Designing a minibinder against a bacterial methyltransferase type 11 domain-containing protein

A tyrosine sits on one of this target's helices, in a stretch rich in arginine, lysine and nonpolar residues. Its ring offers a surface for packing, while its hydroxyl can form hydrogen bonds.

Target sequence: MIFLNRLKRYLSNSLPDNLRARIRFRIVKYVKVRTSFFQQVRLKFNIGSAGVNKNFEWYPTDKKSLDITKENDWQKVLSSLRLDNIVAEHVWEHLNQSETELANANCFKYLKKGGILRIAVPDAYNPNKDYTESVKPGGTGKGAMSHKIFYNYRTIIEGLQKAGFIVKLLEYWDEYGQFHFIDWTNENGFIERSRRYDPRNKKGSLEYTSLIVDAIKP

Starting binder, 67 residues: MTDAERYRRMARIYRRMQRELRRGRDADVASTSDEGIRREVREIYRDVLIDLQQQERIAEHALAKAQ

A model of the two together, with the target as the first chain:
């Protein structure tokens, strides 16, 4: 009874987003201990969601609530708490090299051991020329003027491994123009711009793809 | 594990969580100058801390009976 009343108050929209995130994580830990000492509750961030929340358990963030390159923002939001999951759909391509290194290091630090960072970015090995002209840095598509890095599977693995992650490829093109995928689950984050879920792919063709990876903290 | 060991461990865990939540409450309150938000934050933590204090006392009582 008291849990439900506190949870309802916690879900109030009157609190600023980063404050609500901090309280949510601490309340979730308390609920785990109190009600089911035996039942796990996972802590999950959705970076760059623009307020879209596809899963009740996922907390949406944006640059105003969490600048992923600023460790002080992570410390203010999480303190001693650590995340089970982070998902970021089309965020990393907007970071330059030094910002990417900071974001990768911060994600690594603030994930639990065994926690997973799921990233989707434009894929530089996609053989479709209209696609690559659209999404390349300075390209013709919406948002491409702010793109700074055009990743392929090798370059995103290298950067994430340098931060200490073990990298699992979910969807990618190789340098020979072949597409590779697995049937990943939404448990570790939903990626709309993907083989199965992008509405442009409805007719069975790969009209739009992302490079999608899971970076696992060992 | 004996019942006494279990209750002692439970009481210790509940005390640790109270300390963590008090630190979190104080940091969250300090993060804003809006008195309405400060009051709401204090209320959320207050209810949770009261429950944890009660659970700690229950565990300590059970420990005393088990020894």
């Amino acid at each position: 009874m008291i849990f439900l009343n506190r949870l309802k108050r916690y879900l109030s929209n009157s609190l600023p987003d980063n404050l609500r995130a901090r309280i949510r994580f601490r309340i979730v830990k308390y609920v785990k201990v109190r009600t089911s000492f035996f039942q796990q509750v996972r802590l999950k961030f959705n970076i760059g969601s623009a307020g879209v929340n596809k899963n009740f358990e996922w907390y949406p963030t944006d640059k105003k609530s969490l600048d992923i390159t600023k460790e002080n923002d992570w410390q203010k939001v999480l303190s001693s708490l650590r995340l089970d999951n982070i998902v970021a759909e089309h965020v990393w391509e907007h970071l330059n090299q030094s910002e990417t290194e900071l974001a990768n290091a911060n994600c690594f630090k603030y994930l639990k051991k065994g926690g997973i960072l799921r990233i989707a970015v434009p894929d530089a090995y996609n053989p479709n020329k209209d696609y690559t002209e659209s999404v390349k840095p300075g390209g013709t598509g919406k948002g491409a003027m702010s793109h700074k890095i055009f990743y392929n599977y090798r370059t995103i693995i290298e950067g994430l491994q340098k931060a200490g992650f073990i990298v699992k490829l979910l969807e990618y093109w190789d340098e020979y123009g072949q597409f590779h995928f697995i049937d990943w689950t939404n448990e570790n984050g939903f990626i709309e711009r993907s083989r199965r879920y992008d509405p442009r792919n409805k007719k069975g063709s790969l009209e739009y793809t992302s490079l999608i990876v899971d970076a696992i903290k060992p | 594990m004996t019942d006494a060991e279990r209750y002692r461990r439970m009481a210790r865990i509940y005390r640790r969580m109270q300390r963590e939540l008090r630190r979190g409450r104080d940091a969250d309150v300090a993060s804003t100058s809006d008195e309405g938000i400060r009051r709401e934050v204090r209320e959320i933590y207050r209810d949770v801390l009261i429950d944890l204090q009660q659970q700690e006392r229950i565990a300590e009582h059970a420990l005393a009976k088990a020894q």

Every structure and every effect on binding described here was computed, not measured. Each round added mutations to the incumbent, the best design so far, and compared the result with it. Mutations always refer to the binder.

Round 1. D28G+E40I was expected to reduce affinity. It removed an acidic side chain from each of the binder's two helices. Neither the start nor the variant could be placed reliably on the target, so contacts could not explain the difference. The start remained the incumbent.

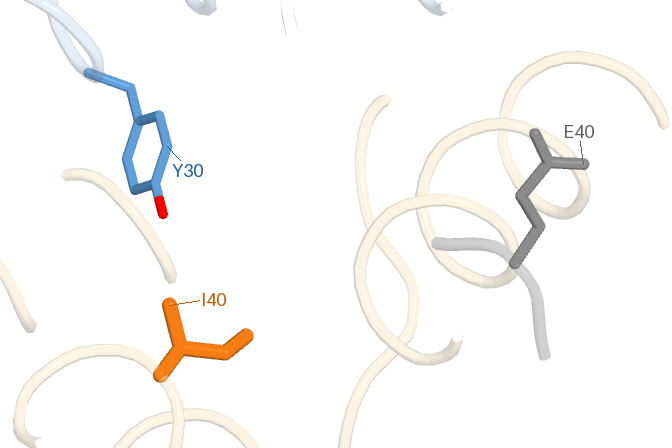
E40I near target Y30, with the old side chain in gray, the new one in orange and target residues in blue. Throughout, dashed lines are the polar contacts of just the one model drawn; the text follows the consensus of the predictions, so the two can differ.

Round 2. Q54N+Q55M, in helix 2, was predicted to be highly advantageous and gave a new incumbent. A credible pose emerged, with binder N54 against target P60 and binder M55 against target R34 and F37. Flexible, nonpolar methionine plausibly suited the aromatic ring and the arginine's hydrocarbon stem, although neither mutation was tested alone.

——————————

Set down every entry word for word, but omit the pictures.

* RESPONSE FOR THIS EXERCISE
Designing a minibinder against a bacterial methyltransferase type 11 domain-containing protein

A tyrosine sits on one of this target's helices, in a stretch rich in arginine, lysine and nonpolar residues. Its ring offers a surface for packing, while its hydroxyl can form hydrogen bonds.

Target sequence: MIFLNRLKRYLSNSLPDNLRARIRFRIVKYVKVRTSFFQQVRLKFNIGSAGVNKNFEWYPTDKKSLDITKENDWQKVLSSLRLDNIVAEHVWEHLNQSETELANANCFKYLKKGGILRIAVPDAYNPNKDYTESVKPGGTGKGAMSHKIFYNYRTIIEGLQKAGFIVKLLEYWDEYGQFHFIDWTNENGFIERSRRYDPRNKKGSLEYTSLIVDAIKP

Starting binder, 67 residues: MTDAERYRRMARIYRRMQRELRRGRDADVASTSDEGIRREVREIYRDVLIDLQQQERIAEHALAKAQ

A model of the two together, with the target as the first chain:
């Protein structure tokens, strides 16, 4: 009874987003201990969601609530708490090299051991020329003027491994123009711009793809 | 594990969580100058801390009976 009343108050929209995130994580830990000492509750961030929340358990963030390159923002939001999951759909391509290194290091630090960072970015090995002209840095598509890095599977693995992650490829093109995928689950984050879920792919063709990876903290 | 060991461990865990939540409450309150938000934050933590204090006392009582 008291849990439900506190949870309802916690879900109030009157609190600023980063404050609500901090309280949510601490309340979730308390609920785990109190009600089911035996039942796990996972802590999950959705970076760059623009307020879209596809899963009740996922907390949406944006640059105003969490600048992923600023460790002080992570410390203010999480303190001693650590995340089970982070998902970021089309965020990393907007970071330059030094910002990417900071974001990768911060994600690594603030994930639990065994926690997973799921990233989707434009894929530089996609053989479709209209696609690559659209999404390349300075390209013709919406948002491409702010793109700074055009990743392929090798370059995103290298950067994430340098931060200490073990990298699992979910969807990618190789340098020979072949597409590779697995049937990943939404448990570790939903990626709309993907083989199965992008509405442009409805007719069975790969009209739009992302490079999608899971970076696992060992 | 004996019942006494279990209750002692439970009481210790509940005390640790109270300390963590008090630190979190104080940091969250300090993060804003809006008195309405400060009051709401204090209320959320207050209810949770009261429950944890009660659970700690229950565990300590059970420990005393088990020894």
């Amino acid at each position: 009874m008291i849990f439900l009343n506190r949870l309802k108050r916690y879900l109030s929209n009157s609190l600023p987003d980063n404050l609500r995130a901090r309280i949510r994580f601490r309340i979730v830990k308390y609920v785990k201990v109190r009600t089911s000492f035996f039942q796990q509750v996972r802590l999950k961030f959705n970076i760059g969601s623009a307020g879209v929340n596809k899963n009740f358990e996922w907390y949406p963030t944006d640059k105003k609530s969490l600048d992923i390159t600023k460790e002080n923002d992570w410390q203010k939001v999480l303190s001693s708490l650590r995340l089970d999951n982070i998902v970021a759909e089309h965020v990393w391509e907007h970071l330059n090299q030094s910002e990417t290194e900071l974001a990768n290091a911060n994600c690594f630090k603030y994930l639990k051991k065994g926690g997973i960072l799921r990233i989707a970015v434009p894929d530089a090995y996609n053989p479709n020329k209209d696609y690559t002209e659209s999404v390349k840095p300075g390209g013709t598509g919406k948002g491409a003027m702010s793109h700074k890095i055009f990743y392929n599977y090798r370059t995103i693995i290298e950067g994430l491994q340098k931060a200490g992650f073990i990298v699992k490829l979910l969807e990618y093109w190789d340098e020979y123009g072949q597409f590779h995928f697995i049937d990943w689950t939404n448990e570790n984050g939903f990626i709309e711009r993907s083989r199965r879920y992008d509405p442009r792919n409805k007719k069975g063709s790969l009209e739009y793809t992302s490079l999608i990876v899971d970076a696992i903290k060992p | 594990m004996t019942d006494a060991e279990r209750y002692r461990r439970m009481a210790r865990i509940y005390r640790r969580m109270q300390r963590e939540l008090r630190r979190g409450r104080d940091a969250d309150v300090a993060s804003t100058s809006d008195e309405g938000i400060r009051r709401e934050v204090r209320e959320i933590y207050r209810d949770v801390l009261i429950d944890l204090q009660q659970q700690e006392r229950i565990a300590e009582h059970a420990l005393a009976k088990a020894q």

Every structure and every effect on binding described here was computed, not measured. Each round added mutations to the incumbent, the best design so far, and compared the result with it. Mutations always refer to the binder.

Round 1. D28G+E40I was expected to reduce affinity. It removed an acidic side chain from each of the binder's two helices. Neither the start nor the variant could be placed reliably on the target, so contacts could not explain the difference. The start remained the incumbent.

E40I near target Y30, with the old side chain in gray, the new one in orange and target residues in blue. Throughout, dashed lines are the polar contacts of just the one model drawn; the text follows the consensus of the predictions, so the two can differ.

Round 2. Q54N+Q55M, in helix 2, was predicted to be highly advantageous and gave a new incumbent. A credible pose emerged, with binder N54 against target P60 and binder M55 against target R34 and F37. Flexible, nonpolar methionine plausibly suited the aromatic ring and the arginine's hydrocarbon stem, although neither mutation was tested alone.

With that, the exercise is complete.